Video by Cristina Chesta, Santer Reply.
Read more about this ALOHA use case: Voice Recognition in Smart Industry Applications.
WHAT: this scenario refers to Smart Industry, where DL is used for speech recognition. The objective of this use case is to develop an embedded speech recognition system that would activate/deactivate PLC-controlled tooling machinery or collaborative robot in an industrial environment, without relying on a cloud backend.
WHY: both the speech and the voice recognition markets are expected to grow quite fast from here to 2022 and voice-activated or voice-controlled devices are booming in the recent years thanks to the evolutionary step that voice recognition and speech recognition technologies had performed. It is generally true that, as computing devices of all shapes and sizes increasingly surround us, we will come to rely more on natural interfaces such as voice, touch, and gesture. Despite visual and audio perception are of paramount importance, we can say that speech has historically had a high priority in human communication, being developed long before the introduction of writing. Therefore, it has the potential to be an important mode of interaction with computers and machinery. Moreover, speech can be used at a distance, making it extremely useful for situations where the operator has to keep hands and eyes somewhere else. In the past, developing an intelligent voice interface was a complex task – feasible only if a dedicated development team inside a major corporation like Apple, Google or Microsoft could be made available to system designers. Today, however, due to the emergence of a small but growing number of cloud- based APIs, it is now possible for developers to build an intelligent voice interface for any app or website without requiring an advanced degree in natural language processing. Those API, however, require to have an available, high-speed, computing intensive cloud backend to elaborate all the voice and speech features including noise extraction, noise suppression, voice pattern recognition, user identification, emotion detection, word recognition, semantic pattern elaboration and so on, with expected latencies and loss in precision that could impact critical applications such as those related to machinery interaction.
HOW: in the ALOHA project we intend to address the needs of this scenario by leveraging on DL algorithms. DL seemed to have finally made speech recognition accurate enough to target not strictly controlled environments. Thanks to DL, speech recognition may become the primary interaction way among human and computer, or machinery as in the given scenario. Deep learning has brought Baidu to improve speech recognition from 89% accuracy to 99% accuracy. Speech technologies will go far beyond Smartphones and may be quite soon on home appliances and wearable devices. The usage of neural networks in talker-independent continuous speech recognition is not a new science and, in the years, DL has become a resourceful solution for such a problem.
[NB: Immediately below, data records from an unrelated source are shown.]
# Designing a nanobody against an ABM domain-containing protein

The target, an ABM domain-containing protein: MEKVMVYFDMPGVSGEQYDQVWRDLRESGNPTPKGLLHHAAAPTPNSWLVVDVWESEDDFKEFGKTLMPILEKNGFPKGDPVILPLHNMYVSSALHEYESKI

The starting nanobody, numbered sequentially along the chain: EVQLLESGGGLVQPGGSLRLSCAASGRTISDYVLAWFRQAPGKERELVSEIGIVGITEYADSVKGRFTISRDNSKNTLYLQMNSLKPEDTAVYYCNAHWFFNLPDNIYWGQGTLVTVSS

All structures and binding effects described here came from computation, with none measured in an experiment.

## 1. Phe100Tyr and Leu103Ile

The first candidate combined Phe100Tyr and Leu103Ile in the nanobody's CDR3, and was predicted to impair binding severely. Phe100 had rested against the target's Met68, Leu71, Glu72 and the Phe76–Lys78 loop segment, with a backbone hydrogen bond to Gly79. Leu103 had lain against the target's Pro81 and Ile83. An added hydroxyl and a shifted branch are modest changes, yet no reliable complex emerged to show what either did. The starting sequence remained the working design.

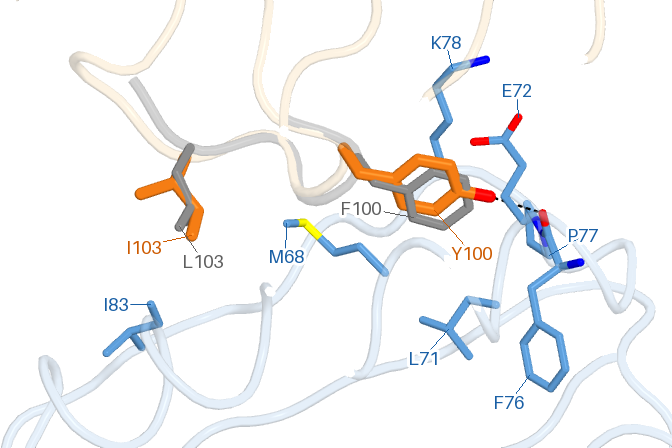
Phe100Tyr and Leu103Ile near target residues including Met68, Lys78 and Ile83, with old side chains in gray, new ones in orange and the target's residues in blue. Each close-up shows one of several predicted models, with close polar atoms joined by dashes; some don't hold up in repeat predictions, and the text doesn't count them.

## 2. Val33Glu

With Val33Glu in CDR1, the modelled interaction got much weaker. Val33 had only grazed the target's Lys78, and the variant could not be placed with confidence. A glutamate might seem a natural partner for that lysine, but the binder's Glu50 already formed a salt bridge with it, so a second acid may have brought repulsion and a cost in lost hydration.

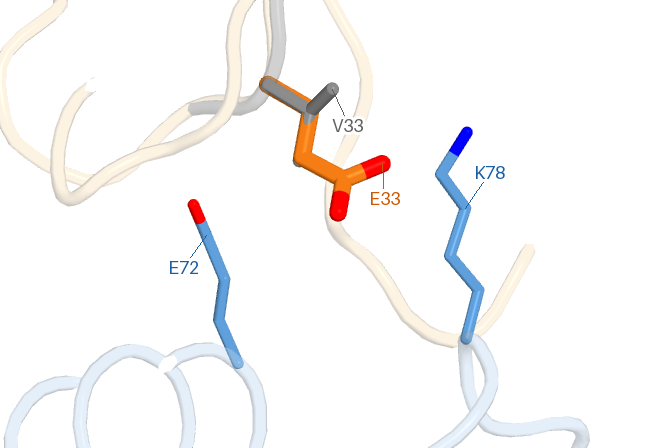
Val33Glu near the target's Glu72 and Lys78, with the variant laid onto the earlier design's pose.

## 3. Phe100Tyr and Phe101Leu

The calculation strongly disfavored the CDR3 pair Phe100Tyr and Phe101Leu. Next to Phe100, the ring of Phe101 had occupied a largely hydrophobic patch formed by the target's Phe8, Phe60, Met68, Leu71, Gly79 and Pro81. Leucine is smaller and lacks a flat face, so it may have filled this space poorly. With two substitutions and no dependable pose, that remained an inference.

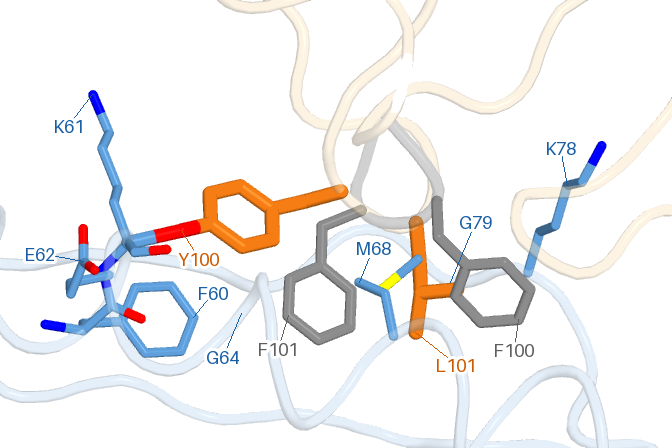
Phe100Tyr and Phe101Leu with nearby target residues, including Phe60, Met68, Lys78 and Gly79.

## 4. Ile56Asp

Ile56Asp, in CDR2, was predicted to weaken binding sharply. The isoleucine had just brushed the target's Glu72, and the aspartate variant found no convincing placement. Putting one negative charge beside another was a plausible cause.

Using the ALOHA tool flow, the consortium intends to make designers life easier allowing them to characterize and deploy an embedded voice recognition system capable of natural language processing in critical scenarios, such as an industrial application where real-time processing is mandatory to enable fast and safe human-machinery interaction. Starting from existing DL algorithm, suitable for voice recognition and speech pattern recognition, energy-aware and secure software code is going to be automatically deployed over optimal hardware modules, optimized for the given functionality to provide hard real-time execution. The APIs created by means of the ALOHA framework will be used as a ground base to jumpstart the development activities and create a benchmark. for DL applied to industrial environment voice recognition techniques.